George Storrs (December 13, 1796 – December 28, 1879) was a Christian teacher and writer in the United States.

== Biography ==
George Storrs was born in Lebanon, New Hampshire on December 13, 1796, son to Colonel Constant Storrs (a wheelwright in the Revolutionary Army) and the former Lucinda Howe (his wife). A Congregationalist since age 19, George Storrs was received into the Methodist Episcopal Church and commenced preaching at age 28; by 1825, Storrs had joined their New Hampshire Conference. His biography notes, "Storrs, while a member of the New Hampshire Conference, was a strong man, able and influential in its councils, and the beloved pastor of several important churches."

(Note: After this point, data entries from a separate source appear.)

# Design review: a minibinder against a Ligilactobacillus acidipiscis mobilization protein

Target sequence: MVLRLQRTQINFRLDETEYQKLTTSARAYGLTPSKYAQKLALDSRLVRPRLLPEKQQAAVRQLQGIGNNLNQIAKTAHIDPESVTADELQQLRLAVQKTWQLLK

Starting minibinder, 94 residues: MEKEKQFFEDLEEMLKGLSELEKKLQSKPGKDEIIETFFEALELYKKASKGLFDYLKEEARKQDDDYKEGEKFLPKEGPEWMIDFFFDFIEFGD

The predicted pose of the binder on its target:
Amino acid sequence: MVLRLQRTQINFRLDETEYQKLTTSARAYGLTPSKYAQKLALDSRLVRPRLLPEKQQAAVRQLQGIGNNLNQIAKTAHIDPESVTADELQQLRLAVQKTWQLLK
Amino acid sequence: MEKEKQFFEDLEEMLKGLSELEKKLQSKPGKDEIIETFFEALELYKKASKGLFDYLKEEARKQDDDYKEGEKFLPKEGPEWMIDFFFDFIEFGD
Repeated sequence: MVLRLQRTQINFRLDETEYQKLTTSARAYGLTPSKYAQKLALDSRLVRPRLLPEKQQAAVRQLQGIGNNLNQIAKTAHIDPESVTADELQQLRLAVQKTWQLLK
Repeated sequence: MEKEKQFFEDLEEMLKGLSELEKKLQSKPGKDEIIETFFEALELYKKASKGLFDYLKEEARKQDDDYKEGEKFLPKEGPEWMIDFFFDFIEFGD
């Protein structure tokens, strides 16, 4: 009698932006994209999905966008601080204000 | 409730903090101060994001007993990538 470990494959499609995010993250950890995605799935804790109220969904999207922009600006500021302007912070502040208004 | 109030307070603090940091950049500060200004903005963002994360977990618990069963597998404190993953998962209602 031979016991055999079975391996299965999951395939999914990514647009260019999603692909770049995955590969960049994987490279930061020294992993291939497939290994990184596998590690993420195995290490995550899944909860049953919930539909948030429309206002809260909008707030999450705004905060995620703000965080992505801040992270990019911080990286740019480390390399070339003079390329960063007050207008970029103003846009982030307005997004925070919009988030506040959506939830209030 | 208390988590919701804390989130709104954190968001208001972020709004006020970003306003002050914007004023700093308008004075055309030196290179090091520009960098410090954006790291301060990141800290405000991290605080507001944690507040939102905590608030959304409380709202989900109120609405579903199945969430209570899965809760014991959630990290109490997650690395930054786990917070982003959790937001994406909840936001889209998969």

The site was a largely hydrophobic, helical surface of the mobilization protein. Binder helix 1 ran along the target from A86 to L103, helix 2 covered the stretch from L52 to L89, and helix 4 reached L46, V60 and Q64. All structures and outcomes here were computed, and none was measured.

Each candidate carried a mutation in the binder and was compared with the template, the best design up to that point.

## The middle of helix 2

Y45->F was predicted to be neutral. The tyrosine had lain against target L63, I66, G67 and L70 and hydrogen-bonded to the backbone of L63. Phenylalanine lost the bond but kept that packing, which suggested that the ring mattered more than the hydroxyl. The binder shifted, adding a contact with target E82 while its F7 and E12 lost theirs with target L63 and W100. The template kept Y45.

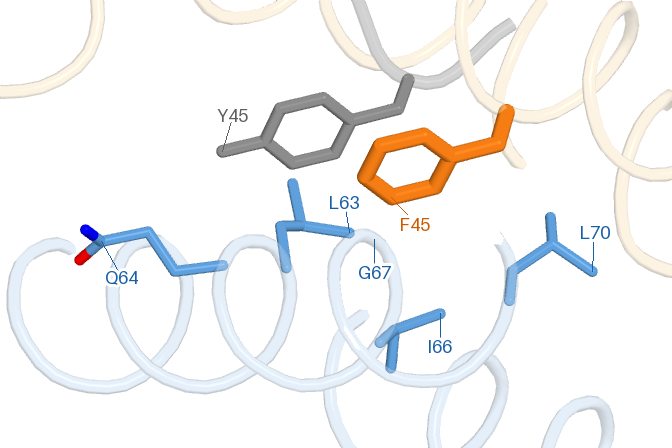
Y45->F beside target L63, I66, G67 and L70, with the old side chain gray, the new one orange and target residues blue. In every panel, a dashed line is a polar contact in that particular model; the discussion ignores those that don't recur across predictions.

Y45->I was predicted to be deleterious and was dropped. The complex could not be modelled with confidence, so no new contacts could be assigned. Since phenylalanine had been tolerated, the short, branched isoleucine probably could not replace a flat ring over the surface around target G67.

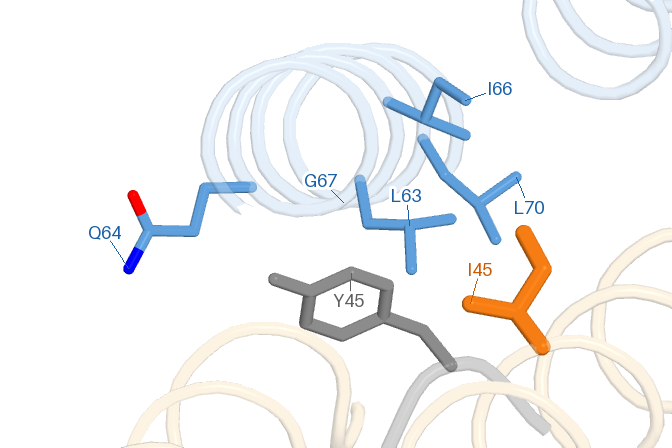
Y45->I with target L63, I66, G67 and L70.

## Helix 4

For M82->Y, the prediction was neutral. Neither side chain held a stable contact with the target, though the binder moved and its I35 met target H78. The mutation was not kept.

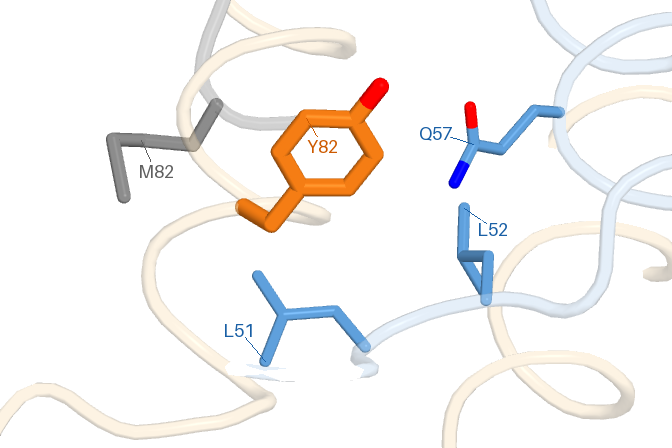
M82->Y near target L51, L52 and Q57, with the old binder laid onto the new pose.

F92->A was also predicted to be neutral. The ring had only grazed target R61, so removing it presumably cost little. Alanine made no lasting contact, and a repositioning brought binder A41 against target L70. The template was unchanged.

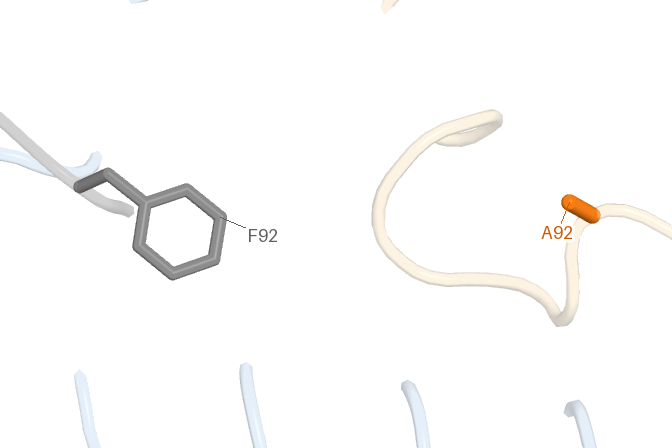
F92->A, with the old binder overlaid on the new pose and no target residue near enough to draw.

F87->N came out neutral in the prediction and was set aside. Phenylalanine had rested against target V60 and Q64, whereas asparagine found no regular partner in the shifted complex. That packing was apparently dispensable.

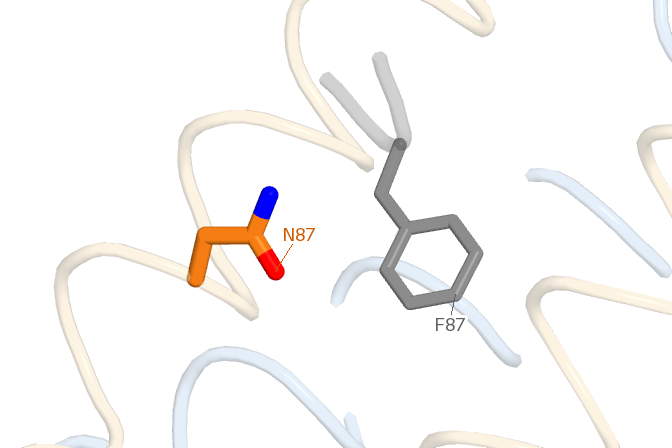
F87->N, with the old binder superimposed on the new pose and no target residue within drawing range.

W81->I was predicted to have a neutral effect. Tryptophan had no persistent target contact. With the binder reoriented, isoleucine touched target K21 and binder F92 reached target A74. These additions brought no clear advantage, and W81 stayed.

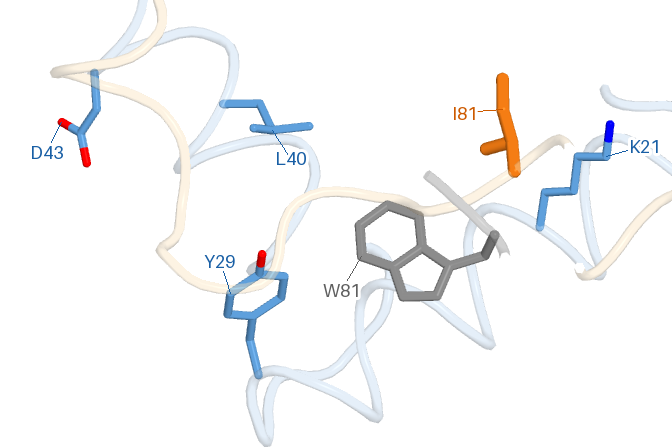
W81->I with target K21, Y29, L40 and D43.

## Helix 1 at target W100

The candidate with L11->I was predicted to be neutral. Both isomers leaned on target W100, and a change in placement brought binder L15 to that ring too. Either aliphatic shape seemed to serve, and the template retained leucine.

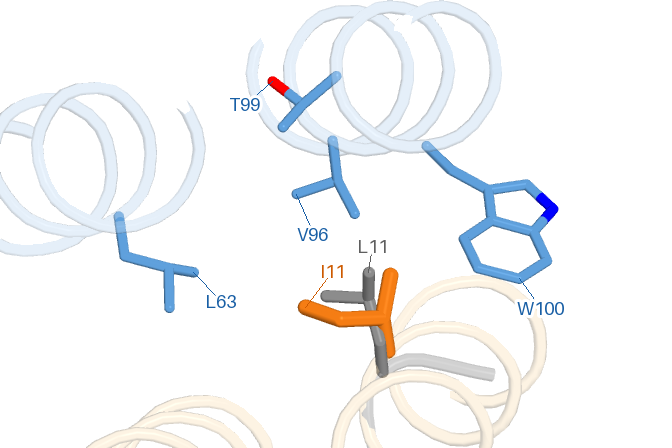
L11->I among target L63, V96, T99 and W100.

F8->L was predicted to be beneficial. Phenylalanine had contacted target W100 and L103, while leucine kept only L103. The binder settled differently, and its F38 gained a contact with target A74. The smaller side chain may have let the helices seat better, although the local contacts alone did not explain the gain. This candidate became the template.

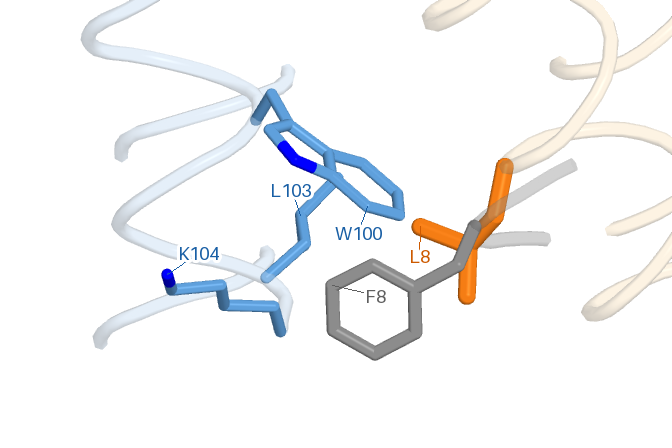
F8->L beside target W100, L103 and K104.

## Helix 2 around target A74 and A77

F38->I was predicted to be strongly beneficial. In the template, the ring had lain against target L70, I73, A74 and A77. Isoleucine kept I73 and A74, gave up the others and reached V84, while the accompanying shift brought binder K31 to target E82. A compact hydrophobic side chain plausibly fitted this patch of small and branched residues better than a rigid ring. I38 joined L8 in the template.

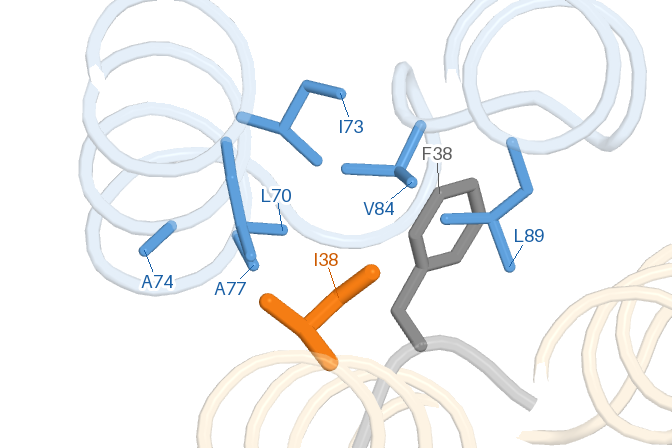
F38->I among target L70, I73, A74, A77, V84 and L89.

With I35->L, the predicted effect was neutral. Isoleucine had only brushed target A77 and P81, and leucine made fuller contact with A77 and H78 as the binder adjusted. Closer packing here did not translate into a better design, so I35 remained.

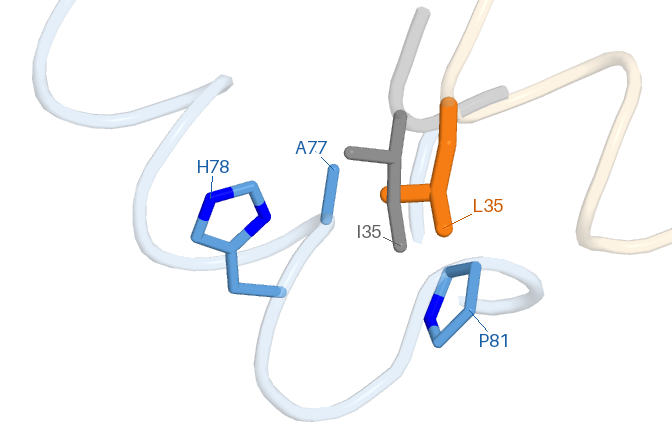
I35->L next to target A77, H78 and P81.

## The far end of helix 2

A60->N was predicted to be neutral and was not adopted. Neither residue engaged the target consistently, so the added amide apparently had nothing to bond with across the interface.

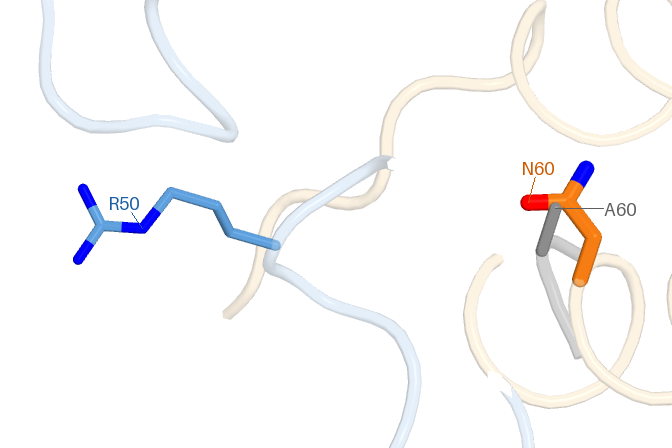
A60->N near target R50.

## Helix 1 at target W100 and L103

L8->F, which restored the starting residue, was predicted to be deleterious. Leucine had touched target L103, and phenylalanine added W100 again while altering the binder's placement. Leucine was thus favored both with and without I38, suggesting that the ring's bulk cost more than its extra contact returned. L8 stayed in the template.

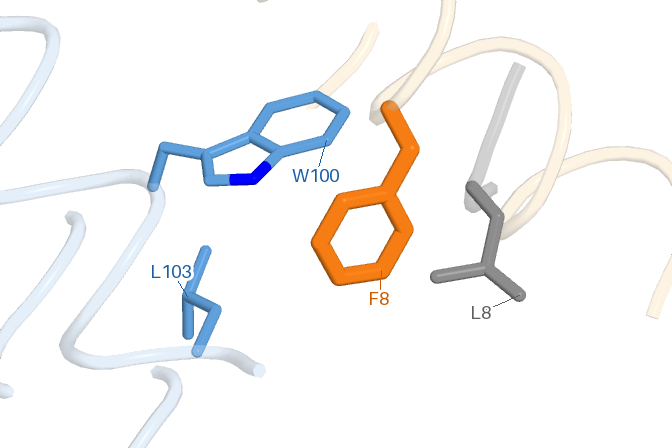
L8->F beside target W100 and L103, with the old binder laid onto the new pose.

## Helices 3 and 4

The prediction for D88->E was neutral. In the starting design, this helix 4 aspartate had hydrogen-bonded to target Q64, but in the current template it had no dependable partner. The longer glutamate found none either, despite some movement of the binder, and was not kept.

Storrs also engaged in the debate over anti-slavery preaching by ministers. In his article, "Desecrating the Sabbath," he defended abolitionists from the charge they were desecrating the Sabbath by preaching against slavery from the pulpit. "I solemnly believe the Sabbath belongs, in a peculiar sense, to the slave," he wrote in the article, which was reprinted by the abolitionist newspaper, The Liberator.

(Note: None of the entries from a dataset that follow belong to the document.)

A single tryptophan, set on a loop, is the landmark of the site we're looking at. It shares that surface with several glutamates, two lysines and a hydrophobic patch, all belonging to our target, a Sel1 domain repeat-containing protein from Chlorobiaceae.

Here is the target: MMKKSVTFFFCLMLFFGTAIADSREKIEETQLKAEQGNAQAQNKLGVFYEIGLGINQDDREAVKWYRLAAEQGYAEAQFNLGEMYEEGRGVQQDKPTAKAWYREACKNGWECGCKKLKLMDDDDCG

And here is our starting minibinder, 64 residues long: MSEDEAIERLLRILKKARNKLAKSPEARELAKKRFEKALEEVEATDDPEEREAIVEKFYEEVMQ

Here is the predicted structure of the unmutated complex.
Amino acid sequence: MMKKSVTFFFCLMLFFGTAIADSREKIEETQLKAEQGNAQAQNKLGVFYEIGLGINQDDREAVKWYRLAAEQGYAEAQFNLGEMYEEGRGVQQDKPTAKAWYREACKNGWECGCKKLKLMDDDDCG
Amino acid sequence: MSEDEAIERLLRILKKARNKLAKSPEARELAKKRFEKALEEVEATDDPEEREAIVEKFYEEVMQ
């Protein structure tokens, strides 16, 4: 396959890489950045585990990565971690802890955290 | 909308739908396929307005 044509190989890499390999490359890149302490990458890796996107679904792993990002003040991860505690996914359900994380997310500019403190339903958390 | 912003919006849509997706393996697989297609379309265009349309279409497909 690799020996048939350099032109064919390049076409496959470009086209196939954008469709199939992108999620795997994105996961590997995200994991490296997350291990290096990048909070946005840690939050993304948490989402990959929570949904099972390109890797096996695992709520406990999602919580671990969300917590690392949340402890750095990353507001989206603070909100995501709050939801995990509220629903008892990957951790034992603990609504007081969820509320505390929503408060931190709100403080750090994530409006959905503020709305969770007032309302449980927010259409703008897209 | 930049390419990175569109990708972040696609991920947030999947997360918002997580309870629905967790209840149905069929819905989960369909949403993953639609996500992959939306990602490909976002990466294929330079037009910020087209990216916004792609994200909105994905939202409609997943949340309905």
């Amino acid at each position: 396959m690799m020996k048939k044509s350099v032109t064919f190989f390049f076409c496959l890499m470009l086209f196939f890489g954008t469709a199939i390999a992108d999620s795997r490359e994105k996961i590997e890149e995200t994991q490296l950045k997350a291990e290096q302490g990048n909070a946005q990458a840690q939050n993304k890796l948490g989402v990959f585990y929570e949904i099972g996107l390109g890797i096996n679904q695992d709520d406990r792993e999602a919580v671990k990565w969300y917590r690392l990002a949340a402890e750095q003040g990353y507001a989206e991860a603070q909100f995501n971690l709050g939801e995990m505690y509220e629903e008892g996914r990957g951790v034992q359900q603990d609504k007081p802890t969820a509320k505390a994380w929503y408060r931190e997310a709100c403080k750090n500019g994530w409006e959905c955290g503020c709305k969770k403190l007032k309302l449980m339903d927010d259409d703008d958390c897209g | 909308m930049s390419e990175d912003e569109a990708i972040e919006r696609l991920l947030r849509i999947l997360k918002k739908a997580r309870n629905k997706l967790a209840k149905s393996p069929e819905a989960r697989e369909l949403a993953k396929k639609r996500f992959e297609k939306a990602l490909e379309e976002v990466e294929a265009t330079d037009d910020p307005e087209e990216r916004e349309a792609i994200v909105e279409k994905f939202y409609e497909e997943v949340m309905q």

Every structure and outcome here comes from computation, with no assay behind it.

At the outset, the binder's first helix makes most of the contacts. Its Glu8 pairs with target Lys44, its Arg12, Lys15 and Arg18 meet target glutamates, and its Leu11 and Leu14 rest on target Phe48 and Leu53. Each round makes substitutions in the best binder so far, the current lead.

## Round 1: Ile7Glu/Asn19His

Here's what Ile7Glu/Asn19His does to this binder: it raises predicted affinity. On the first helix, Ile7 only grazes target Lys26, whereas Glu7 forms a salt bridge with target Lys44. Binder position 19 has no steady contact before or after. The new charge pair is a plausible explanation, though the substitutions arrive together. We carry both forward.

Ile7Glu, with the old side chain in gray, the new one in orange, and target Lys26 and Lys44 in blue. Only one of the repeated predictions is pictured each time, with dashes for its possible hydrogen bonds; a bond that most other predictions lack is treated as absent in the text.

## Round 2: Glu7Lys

In 1837, he found a copy of a pamphlet by Henry Grew on a train, concerning the doctrines of conditional immortality (the non-immortality of the soul), and hell. For three years he studied the issues on his own, only speaking about it to church ministers. However, in 1840 he finally resigned from the church, feeling he could not remain faithful to God if he remained in it.

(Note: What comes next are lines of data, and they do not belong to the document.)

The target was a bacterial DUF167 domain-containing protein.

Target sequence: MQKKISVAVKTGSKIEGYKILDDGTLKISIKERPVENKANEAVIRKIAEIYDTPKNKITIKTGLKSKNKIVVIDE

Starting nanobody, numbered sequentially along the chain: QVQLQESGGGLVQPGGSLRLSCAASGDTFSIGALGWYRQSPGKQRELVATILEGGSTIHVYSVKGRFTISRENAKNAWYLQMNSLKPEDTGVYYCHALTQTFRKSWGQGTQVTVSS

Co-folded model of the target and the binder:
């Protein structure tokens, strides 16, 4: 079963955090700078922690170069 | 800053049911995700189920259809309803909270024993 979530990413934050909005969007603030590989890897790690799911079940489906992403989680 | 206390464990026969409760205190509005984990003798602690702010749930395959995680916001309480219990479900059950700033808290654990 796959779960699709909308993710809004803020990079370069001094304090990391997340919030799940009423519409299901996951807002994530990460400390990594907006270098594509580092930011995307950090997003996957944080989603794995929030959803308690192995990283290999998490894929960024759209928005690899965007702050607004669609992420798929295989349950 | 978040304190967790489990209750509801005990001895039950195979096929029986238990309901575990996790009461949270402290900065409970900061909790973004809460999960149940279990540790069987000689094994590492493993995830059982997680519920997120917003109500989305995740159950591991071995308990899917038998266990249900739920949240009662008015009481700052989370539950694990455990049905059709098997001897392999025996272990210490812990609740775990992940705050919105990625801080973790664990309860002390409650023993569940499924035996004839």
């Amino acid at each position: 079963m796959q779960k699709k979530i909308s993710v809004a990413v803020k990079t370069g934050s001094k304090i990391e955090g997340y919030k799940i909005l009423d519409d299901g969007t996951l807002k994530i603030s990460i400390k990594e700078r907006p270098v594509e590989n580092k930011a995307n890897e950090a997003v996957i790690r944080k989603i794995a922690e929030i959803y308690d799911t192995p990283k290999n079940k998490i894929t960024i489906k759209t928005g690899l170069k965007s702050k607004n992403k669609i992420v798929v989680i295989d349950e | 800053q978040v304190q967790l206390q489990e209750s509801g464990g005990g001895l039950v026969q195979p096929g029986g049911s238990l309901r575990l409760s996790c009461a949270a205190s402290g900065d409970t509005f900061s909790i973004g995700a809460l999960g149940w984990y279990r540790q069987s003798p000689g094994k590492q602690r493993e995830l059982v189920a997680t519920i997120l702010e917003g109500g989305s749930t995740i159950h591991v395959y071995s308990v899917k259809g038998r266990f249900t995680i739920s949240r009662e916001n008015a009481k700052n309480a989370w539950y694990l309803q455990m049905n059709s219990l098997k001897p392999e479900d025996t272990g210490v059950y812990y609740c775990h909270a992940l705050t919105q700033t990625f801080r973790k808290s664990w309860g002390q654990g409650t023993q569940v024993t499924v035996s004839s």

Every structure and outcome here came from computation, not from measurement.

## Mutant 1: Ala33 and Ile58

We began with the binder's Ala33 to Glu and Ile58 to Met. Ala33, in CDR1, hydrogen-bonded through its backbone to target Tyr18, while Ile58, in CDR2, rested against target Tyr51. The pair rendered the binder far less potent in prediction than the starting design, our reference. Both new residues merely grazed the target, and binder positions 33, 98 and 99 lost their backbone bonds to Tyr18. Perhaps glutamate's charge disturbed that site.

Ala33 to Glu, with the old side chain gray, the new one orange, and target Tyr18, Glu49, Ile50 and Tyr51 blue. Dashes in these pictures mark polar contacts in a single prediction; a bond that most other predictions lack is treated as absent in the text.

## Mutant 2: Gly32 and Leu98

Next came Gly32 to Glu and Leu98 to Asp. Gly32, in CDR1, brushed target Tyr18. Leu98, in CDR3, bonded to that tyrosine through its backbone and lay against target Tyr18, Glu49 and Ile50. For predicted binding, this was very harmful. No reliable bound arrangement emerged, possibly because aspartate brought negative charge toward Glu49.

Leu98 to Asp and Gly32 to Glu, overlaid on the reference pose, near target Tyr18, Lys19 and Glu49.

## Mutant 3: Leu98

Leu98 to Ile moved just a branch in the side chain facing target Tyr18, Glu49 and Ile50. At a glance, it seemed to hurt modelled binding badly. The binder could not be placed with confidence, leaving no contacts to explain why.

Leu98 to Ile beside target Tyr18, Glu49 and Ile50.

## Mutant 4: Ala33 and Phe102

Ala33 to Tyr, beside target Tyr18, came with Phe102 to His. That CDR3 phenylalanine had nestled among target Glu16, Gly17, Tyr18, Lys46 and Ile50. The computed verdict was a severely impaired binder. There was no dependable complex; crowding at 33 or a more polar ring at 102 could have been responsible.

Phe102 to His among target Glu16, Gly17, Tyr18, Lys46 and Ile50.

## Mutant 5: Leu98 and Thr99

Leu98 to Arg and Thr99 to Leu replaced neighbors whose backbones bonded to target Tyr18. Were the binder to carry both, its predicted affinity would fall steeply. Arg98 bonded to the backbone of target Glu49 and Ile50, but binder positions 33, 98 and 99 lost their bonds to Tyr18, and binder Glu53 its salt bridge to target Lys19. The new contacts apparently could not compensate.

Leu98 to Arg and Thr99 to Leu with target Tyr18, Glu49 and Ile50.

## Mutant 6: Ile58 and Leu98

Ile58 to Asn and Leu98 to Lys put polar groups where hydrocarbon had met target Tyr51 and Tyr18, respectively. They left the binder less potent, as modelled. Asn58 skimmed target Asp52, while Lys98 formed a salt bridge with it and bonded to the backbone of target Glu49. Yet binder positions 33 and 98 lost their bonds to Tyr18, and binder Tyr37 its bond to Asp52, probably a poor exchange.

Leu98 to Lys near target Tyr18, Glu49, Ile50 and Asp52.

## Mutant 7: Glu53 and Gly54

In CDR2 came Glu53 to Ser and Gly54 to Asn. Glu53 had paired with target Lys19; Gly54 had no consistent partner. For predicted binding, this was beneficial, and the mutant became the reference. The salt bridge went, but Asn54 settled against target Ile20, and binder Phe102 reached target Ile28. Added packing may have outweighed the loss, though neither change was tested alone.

Storrs became one of the leaders of the Second Advent movement and affiliated with William Miller and Joshua V. Himes. He began publication of his magazine Bible Examiner in 1843 and continued it until 1879 with a few breaks. After a considerable amount of study, Storrs preached to some Adventists on the condition and prospects for the dead. His book Six Sermons explained his conditionalist beliefs.

Storrs' writings influenced Charles Taze Russell, who founded the Bible Student movement from which Jehovah's Witnesses and numerous independent Bible Student groups emerged.